=== TASK GOAL ===
Please determine the number of lines in the material below that contain the word "patch", and state it alone.

=== SOURCE RECORDS ===

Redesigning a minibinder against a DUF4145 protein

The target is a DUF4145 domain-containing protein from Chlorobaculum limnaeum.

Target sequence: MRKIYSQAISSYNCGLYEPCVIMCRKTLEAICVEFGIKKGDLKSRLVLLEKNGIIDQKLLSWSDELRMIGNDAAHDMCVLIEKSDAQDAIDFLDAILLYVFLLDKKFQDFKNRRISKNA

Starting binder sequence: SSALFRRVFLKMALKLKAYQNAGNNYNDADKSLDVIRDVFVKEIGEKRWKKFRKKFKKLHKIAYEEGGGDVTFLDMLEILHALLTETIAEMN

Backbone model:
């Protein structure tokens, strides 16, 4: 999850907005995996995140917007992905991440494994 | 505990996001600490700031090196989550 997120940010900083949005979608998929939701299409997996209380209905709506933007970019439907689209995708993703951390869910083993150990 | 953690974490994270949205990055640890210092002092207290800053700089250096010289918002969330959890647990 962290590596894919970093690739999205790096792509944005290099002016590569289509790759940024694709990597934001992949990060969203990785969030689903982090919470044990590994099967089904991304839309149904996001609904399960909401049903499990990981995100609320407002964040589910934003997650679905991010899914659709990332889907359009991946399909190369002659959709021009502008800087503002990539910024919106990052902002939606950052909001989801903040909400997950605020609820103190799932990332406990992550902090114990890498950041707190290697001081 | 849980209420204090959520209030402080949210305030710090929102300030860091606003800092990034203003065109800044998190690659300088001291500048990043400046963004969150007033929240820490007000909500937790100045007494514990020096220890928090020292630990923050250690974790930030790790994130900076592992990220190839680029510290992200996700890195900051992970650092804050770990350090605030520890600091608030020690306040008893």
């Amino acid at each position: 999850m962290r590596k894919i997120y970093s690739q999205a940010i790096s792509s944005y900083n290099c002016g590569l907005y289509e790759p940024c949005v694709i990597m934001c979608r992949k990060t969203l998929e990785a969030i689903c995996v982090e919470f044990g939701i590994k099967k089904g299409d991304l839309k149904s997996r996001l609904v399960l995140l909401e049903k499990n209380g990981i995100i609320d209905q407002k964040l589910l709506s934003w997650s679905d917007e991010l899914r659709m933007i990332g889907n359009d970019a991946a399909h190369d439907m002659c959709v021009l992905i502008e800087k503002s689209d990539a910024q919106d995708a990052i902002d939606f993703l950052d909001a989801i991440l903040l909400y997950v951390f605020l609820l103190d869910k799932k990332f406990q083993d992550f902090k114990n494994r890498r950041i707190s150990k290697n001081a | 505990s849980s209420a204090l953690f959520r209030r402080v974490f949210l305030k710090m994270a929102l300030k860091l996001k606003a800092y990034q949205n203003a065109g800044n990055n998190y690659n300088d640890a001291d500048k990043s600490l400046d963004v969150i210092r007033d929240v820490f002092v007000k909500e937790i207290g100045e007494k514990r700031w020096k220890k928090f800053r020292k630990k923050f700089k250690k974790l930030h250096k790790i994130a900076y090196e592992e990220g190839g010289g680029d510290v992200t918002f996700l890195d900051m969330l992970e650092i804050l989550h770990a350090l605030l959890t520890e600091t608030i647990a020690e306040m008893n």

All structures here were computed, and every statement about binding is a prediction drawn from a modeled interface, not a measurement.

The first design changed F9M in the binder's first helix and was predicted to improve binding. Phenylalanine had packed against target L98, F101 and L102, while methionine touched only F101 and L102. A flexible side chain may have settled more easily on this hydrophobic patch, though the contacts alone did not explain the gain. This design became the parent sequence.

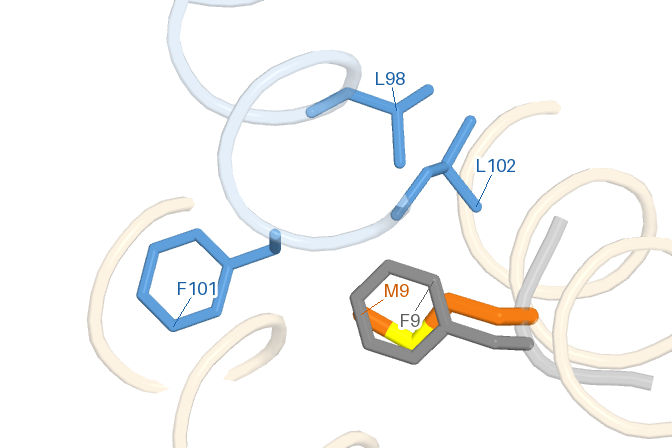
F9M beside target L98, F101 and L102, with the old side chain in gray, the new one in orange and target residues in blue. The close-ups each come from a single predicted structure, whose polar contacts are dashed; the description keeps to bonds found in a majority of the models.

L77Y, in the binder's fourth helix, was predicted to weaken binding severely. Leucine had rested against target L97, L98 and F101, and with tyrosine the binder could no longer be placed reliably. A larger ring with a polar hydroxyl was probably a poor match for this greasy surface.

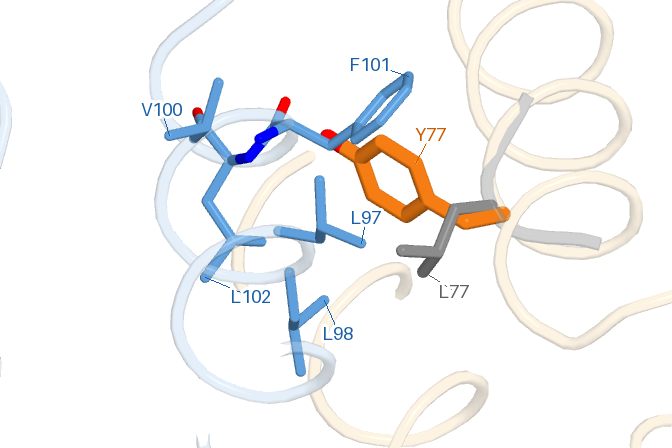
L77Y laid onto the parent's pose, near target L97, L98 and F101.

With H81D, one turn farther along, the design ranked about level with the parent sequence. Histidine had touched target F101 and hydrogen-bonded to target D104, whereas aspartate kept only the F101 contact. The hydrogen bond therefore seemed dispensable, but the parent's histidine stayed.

==

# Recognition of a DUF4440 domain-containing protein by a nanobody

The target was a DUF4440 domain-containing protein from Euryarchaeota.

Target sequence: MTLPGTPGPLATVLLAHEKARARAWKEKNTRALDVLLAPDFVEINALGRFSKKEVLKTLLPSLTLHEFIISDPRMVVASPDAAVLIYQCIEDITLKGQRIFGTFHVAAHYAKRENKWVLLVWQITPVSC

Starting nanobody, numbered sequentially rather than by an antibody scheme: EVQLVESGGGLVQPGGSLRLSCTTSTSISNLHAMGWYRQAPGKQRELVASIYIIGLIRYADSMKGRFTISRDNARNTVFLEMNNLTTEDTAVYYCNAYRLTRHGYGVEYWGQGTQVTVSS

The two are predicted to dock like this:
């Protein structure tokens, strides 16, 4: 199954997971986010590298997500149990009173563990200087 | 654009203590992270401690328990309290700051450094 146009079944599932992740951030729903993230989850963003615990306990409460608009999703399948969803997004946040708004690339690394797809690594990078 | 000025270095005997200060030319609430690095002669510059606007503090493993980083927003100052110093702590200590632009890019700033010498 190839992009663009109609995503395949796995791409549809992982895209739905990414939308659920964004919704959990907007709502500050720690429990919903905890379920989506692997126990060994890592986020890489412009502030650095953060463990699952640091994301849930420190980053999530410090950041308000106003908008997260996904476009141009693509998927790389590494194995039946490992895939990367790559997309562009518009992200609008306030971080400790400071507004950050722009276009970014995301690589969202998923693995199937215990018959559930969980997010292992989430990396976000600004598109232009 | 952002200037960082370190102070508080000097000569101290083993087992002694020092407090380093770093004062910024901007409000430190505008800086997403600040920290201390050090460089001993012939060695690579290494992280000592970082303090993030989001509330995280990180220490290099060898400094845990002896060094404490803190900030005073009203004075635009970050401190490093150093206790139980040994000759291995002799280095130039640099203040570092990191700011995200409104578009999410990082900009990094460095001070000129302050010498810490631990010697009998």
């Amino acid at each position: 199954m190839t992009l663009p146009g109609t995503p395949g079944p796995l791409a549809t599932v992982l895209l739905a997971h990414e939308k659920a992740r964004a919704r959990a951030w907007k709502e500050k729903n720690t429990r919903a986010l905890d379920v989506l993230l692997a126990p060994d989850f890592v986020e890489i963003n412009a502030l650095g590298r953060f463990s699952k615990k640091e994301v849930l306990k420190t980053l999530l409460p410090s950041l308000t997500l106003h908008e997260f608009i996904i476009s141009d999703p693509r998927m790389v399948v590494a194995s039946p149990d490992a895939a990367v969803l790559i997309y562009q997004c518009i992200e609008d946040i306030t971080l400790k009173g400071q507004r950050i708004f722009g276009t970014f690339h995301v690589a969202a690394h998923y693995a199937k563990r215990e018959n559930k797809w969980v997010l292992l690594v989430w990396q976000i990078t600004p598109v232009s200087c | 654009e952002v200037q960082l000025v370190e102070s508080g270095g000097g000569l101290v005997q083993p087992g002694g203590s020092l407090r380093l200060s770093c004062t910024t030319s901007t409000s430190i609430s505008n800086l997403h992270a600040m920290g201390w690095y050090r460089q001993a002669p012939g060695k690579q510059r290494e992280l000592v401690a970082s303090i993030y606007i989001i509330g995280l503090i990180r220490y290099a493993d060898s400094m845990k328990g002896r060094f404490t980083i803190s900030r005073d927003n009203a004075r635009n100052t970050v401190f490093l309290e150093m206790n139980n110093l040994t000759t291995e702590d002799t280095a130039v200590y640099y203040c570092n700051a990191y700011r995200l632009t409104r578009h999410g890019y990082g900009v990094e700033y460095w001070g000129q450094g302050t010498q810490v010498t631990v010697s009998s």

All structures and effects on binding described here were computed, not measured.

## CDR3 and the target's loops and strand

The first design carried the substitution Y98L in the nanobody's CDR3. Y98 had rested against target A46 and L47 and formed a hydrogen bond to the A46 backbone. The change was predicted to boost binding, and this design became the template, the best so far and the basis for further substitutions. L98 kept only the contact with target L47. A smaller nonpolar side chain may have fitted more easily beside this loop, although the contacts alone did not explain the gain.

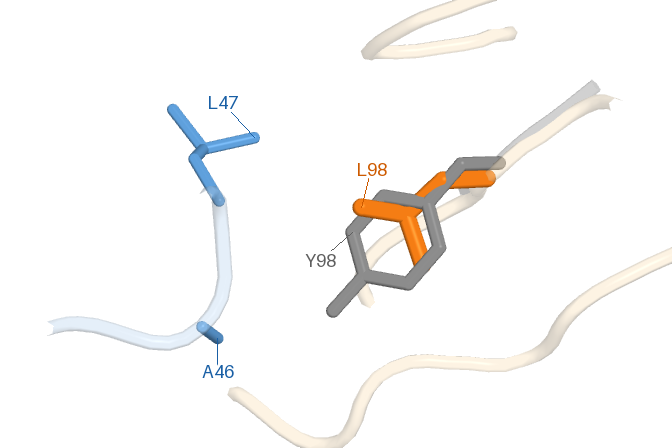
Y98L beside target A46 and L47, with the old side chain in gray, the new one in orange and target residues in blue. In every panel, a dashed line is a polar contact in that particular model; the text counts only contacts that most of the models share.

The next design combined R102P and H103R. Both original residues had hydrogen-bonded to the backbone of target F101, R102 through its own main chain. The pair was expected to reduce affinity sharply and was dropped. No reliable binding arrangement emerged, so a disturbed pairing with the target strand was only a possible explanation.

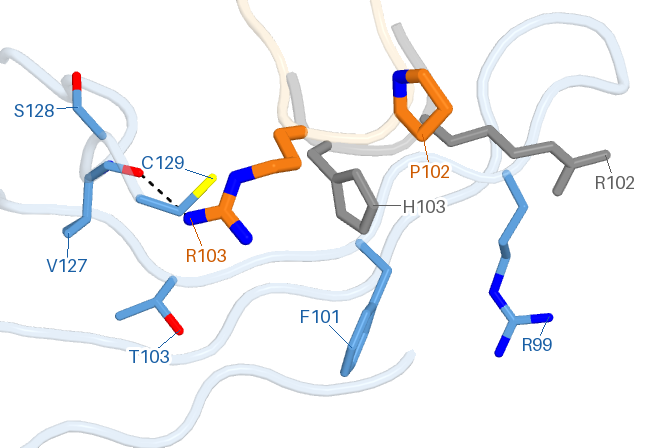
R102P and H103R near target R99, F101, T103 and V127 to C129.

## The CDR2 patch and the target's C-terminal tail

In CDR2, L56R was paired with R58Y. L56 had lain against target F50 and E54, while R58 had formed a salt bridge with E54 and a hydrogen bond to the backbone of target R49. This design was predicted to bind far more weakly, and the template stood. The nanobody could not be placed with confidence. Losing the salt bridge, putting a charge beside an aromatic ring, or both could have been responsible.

=== RESPONSE BOX ===
2